> **Records from a data collection**

↓

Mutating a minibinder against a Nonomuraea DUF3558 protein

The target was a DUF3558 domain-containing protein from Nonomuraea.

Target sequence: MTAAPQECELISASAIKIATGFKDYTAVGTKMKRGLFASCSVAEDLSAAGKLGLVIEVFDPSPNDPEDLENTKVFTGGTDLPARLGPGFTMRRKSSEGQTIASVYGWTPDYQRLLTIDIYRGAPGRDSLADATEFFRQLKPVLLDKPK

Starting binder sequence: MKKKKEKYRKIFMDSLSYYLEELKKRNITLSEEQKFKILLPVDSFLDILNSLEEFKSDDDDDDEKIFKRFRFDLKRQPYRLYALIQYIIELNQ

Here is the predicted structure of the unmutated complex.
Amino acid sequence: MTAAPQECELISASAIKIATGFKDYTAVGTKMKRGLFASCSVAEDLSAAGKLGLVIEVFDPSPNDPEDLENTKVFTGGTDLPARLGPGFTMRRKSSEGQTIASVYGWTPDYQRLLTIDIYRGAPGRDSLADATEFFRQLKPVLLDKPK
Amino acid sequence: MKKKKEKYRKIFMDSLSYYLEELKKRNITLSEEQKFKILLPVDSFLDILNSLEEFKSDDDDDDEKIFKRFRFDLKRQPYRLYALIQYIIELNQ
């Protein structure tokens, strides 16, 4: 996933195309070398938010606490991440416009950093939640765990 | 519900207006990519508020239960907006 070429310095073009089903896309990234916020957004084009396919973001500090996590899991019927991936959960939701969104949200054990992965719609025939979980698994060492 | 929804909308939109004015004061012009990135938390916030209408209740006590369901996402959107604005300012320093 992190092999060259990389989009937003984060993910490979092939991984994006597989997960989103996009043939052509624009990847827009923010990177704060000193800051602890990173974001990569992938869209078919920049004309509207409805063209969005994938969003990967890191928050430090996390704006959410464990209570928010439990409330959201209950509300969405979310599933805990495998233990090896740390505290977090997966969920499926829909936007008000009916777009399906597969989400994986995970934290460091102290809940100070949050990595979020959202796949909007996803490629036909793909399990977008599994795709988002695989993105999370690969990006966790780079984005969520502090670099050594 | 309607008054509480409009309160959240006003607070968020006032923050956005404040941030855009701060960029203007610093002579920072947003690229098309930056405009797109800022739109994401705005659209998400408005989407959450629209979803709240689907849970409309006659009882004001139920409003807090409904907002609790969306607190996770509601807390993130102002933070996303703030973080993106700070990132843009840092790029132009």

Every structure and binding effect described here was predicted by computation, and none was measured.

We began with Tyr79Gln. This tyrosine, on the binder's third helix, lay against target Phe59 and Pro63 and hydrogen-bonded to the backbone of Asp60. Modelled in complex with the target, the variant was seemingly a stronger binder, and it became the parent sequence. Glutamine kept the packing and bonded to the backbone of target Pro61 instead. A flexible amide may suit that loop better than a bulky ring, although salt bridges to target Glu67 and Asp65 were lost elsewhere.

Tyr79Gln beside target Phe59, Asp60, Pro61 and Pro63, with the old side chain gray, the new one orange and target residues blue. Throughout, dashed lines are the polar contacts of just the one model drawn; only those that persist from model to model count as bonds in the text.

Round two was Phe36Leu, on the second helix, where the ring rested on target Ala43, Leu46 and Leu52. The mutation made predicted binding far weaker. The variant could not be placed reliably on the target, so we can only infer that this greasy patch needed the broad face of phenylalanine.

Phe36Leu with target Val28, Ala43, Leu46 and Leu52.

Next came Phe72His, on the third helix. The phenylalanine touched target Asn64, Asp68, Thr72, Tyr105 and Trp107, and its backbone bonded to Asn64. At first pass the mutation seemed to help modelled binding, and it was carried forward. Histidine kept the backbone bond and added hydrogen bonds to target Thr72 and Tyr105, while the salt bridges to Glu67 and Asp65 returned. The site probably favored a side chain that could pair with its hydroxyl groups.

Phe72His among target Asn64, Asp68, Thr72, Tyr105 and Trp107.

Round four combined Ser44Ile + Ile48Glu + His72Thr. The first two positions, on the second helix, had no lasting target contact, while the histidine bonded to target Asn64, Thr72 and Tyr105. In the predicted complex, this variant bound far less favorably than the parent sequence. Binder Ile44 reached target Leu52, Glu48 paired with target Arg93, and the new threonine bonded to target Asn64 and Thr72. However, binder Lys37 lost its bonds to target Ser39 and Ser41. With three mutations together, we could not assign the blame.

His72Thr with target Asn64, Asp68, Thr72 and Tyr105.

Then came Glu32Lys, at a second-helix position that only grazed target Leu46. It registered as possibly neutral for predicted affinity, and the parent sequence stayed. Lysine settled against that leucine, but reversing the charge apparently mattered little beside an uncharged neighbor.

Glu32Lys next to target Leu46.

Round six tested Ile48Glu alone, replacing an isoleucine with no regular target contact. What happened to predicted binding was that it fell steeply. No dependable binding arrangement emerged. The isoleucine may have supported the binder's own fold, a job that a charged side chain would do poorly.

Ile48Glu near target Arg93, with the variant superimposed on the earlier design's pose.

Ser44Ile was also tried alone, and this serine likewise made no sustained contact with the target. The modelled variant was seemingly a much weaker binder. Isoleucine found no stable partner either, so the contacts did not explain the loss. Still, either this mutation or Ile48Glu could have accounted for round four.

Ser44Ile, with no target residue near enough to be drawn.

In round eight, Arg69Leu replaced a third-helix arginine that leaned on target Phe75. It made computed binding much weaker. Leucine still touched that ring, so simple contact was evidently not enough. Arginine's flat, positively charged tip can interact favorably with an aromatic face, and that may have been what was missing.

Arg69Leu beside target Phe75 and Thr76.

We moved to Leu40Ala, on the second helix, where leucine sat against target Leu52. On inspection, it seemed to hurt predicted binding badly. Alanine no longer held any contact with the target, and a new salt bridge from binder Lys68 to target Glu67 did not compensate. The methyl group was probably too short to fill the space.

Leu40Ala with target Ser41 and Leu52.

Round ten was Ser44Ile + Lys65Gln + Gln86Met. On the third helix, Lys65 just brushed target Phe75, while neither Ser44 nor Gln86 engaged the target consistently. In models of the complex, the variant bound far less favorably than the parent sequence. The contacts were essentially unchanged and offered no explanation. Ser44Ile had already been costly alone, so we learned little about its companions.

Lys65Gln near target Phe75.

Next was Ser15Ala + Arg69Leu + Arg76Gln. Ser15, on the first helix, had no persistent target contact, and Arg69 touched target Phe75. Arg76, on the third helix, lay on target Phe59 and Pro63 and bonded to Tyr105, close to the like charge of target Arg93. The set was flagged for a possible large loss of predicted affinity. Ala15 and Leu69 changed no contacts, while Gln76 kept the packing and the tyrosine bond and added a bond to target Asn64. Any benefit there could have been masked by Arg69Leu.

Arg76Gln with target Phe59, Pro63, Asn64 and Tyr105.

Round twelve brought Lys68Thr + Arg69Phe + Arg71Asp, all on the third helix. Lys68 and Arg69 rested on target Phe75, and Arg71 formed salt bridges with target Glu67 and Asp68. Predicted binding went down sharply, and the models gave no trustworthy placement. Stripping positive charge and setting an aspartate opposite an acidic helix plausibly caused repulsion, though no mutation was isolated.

↑
↓

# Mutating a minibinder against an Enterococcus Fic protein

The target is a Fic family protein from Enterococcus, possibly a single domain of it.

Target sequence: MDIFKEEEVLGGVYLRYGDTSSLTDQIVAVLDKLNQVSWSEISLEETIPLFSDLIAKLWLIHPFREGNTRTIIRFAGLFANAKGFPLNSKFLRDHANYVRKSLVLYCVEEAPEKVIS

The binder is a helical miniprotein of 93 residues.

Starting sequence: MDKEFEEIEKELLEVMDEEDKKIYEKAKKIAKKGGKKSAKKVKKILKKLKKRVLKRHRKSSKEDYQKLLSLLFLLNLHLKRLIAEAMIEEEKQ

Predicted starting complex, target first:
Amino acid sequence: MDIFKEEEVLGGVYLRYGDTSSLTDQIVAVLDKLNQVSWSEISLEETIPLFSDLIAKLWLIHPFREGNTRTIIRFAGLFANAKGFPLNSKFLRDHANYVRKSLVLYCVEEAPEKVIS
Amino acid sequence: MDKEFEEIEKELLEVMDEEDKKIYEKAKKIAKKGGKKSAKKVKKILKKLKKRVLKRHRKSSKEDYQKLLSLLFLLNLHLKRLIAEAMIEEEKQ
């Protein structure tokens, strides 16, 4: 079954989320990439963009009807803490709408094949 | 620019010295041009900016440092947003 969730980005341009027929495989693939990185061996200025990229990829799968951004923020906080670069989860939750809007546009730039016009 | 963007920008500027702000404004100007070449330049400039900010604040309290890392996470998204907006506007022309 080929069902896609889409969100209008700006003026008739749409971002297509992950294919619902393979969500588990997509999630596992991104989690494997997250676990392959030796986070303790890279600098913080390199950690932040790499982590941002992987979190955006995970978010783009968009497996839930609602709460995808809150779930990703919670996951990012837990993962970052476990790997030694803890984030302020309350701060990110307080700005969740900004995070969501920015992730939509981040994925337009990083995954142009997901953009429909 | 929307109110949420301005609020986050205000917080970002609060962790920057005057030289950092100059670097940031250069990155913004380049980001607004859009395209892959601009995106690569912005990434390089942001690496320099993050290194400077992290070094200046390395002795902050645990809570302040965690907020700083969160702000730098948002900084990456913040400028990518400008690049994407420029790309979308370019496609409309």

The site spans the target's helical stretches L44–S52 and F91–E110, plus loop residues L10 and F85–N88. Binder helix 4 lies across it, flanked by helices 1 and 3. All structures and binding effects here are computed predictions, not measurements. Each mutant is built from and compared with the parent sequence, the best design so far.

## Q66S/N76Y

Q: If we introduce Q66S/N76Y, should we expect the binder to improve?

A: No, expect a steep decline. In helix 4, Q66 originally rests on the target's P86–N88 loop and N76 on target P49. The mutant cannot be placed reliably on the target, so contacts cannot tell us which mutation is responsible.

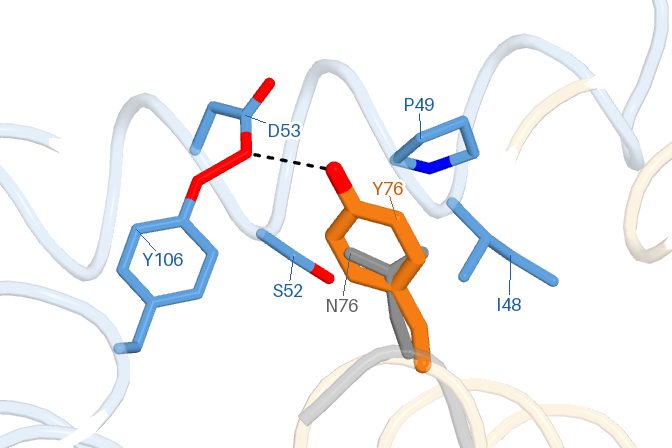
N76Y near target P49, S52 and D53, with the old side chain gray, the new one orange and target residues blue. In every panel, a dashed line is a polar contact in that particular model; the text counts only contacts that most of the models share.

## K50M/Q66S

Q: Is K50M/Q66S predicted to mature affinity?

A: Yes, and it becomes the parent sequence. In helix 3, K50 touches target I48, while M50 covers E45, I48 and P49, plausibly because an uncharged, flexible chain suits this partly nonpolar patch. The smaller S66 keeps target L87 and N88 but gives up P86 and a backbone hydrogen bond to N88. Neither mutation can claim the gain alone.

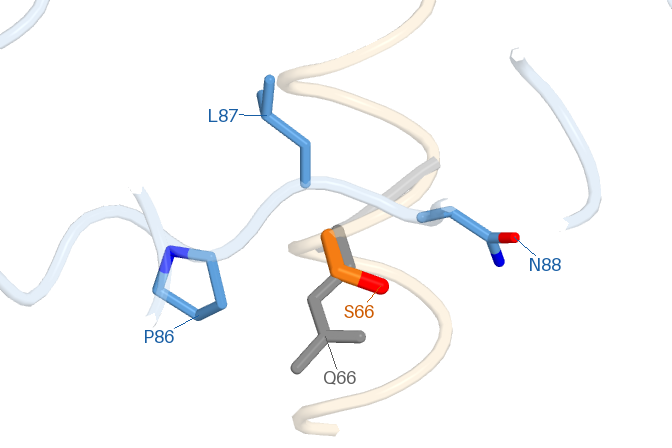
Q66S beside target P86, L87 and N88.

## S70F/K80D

↑
↓

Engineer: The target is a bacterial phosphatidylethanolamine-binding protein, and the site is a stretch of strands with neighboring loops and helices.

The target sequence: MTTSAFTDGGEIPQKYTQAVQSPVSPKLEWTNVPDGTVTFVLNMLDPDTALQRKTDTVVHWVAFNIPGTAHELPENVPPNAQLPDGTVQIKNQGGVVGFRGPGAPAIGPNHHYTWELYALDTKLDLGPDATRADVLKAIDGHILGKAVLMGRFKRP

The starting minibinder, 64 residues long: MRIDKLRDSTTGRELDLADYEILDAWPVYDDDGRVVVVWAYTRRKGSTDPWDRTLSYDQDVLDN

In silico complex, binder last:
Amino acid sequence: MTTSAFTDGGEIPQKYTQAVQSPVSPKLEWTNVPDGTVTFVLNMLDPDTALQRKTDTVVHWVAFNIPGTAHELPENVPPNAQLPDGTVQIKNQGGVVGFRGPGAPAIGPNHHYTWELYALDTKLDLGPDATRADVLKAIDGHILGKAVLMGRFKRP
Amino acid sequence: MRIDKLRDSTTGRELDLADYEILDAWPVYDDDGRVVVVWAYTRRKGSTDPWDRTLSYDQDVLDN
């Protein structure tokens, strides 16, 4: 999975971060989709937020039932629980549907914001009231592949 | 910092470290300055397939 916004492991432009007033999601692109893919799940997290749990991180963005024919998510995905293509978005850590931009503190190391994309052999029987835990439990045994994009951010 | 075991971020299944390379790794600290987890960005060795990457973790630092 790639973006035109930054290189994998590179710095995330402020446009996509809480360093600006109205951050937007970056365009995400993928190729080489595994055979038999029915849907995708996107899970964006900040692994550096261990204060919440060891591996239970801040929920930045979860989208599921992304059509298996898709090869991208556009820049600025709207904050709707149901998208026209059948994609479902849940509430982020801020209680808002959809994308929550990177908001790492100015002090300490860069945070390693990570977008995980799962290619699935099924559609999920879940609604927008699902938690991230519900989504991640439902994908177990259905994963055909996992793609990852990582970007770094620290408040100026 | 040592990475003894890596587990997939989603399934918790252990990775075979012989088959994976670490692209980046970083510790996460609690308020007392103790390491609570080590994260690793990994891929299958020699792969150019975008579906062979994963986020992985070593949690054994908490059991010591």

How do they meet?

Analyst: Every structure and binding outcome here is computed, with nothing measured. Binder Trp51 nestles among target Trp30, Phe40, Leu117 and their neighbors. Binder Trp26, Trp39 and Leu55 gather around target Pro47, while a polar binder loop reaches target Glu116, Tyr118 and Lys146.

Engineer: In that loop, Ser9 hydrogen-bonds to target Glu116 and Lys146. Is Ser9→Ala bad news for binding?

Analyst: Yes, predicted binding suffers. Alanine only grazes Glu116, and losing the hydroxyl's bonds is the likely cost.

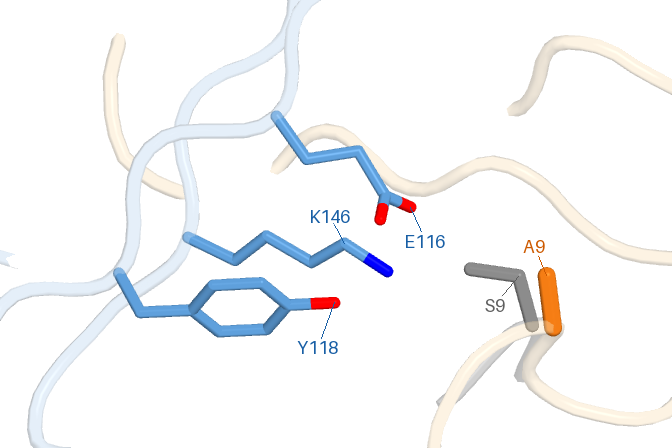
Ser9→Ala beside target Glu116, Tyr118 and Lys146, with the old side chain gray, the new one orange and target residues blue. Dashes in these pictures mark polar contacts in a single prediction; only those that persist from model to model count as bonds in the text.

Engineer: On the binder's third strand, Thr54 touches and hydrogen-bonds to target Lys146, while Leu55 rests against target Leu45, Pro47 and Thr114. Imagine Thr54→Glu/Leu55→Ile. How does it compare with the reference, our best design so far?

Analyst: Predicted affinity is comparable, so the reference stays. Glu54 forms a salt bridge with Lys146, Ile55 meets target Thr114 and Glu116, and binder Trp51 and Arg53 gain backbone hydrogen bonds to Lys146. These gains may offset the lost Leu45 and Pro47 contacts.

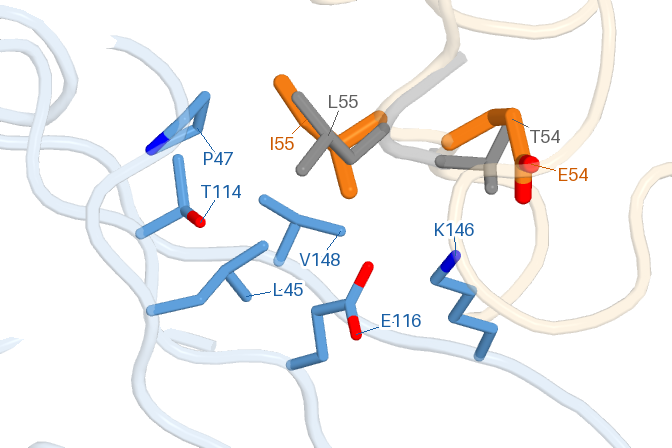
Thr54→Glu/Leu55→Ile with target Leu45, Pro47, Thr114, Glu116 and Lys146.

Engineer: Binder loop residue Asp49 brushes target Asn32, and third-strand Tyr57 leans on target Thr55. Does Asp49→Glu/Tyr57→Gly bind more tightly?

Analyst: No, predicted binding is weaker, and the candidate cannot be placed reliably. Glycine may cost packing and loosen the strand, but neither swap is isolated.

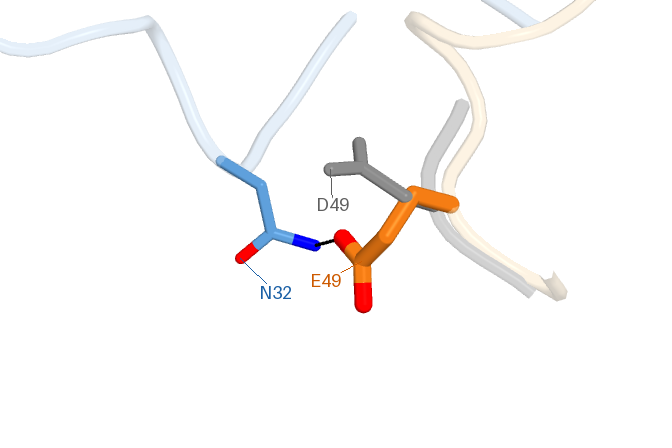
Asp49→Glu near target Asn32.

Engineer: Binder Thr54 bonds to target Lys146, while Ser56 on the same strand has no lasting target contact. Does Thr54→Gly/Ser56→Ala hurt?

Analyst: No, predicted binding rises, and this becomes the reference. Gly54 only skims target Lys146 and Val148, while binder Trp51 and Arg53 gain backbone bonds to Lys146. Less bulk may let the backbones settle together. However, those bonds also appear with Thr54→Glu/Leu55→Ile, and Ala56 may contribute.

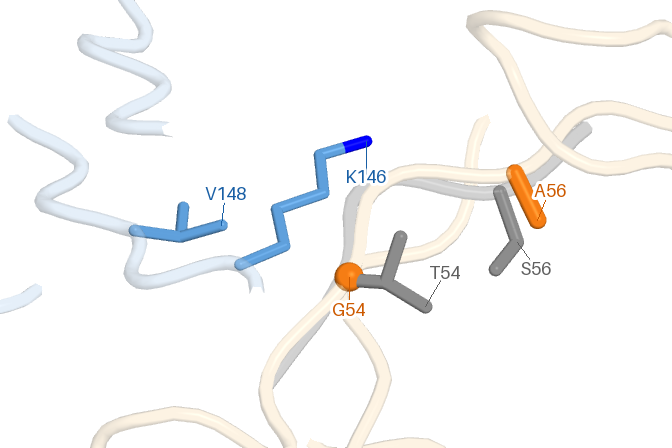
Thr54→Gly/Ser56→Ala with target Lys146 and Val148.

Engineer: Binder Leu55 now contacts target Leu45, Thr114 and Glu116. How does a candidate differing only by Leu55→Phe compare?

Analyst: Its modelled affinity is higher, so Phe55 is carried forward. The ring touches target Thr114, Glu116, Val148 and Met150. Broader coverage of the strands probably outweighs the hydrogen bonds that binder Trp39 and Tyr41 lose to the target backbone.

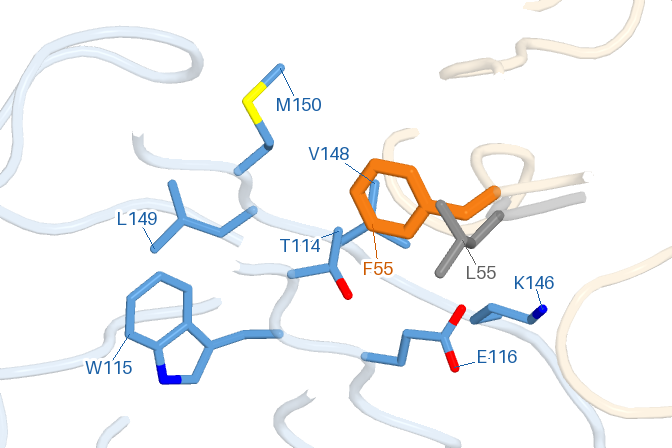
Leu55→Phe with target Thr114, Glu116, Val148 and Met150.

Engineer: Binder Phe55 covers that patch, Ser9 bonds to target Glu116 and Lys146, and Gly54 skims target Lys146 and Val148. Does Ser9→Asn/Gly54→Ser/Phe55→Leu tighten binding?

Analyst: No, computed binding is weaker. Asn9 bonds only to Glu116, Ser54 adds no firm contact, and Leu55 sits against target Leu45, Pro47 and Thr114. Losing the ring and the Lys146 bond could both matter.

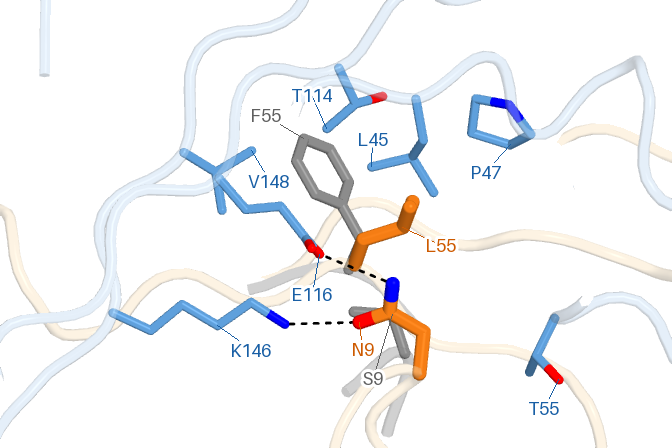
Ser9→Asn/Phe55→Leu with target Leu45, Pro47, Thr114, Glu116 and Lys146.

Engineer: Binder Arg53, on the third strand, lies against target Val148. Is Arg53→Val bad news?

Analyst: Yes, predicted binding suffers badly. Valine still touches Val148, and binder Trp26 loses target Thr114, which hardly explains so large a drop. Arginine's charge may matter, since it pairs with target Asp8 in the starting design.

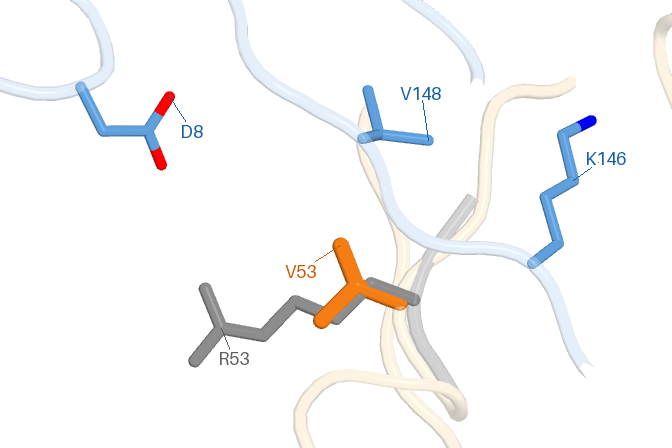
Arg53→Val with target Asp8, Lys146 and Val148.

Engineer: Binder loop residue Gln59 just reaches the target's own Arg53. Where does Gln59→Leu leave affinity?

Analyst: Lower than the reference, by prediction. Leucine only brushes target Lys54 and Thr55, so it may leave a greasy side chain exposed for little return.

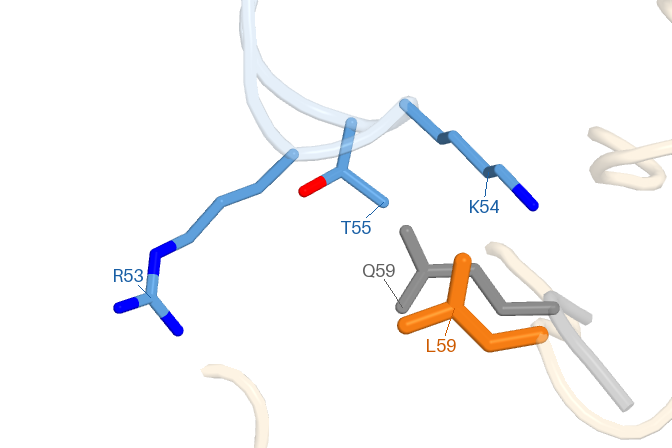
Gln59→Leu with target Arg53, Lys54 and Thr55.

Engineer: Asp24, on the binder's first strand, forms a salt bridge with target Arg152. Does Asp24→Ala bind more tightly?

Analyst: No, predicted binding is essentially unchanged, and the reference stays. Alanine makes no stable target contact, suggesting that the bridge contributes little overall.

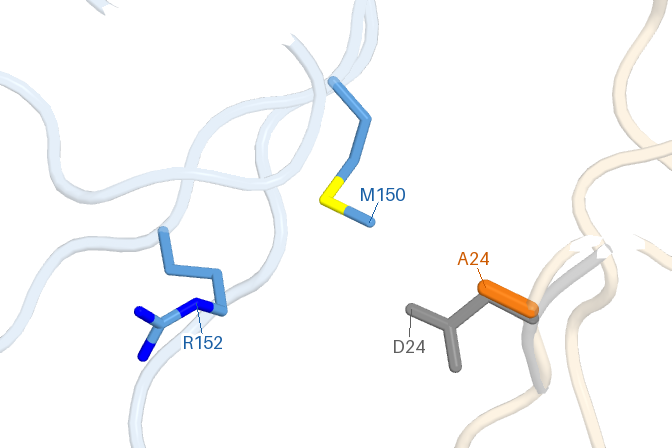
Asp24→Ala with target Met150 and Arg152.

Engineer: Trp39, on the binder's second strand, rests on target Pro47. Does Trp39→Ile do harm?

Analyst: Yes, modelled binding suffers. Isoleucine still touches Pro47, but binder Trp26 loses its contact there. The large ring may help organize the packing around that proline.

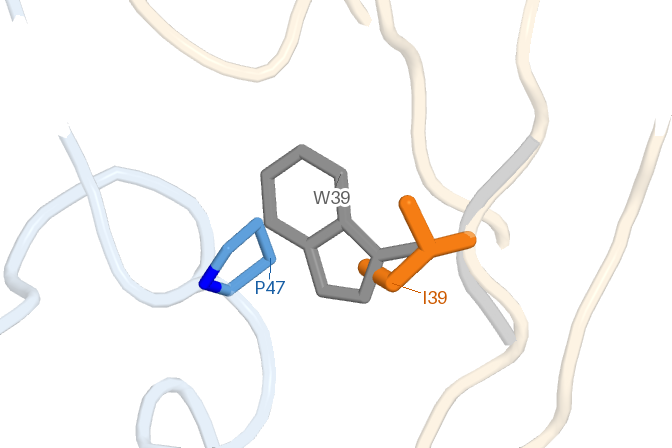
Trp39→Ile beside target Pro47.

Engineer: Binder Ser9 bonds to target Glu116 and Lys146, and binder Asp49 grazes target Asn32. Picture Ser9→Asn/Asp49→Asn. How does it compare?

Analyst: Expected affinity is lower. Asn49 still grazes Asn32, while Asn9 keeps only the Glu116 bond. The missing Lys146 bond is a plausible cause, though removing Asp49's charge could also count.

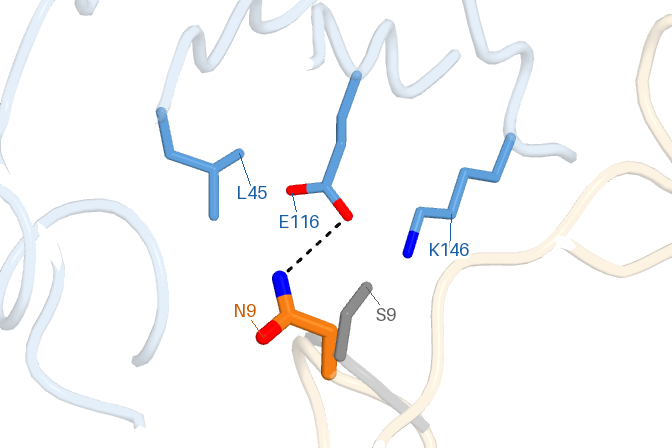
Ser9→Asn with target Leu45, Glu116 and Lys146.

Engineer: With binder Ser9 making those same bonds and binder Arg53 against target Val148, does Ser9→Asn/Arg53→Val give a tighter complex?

↑

Repeat only the stretch of data above that runs from the line with "Gln59→Leu with target Arg53, Lys54 and Thr55." to the line with "Asp24→Ala with target Met150 and Arg152.". Keep both end lines; exclude pictures.

> **Answer area**
Gln59→Leu with target Arg53, Lys54 and Thr55.

Engineer: Asp24, on the binder's first strand, forms a salt bridge with target Arg152. Does Asp24→Ala bind more tightly?

Analyst: No, predicted binding is essentially unchanged, and the reference stays. Alanine makes no stable target contact, suggesting that the bridge contributes little overall.

Asp24→Ala with target Met150 and Arg152.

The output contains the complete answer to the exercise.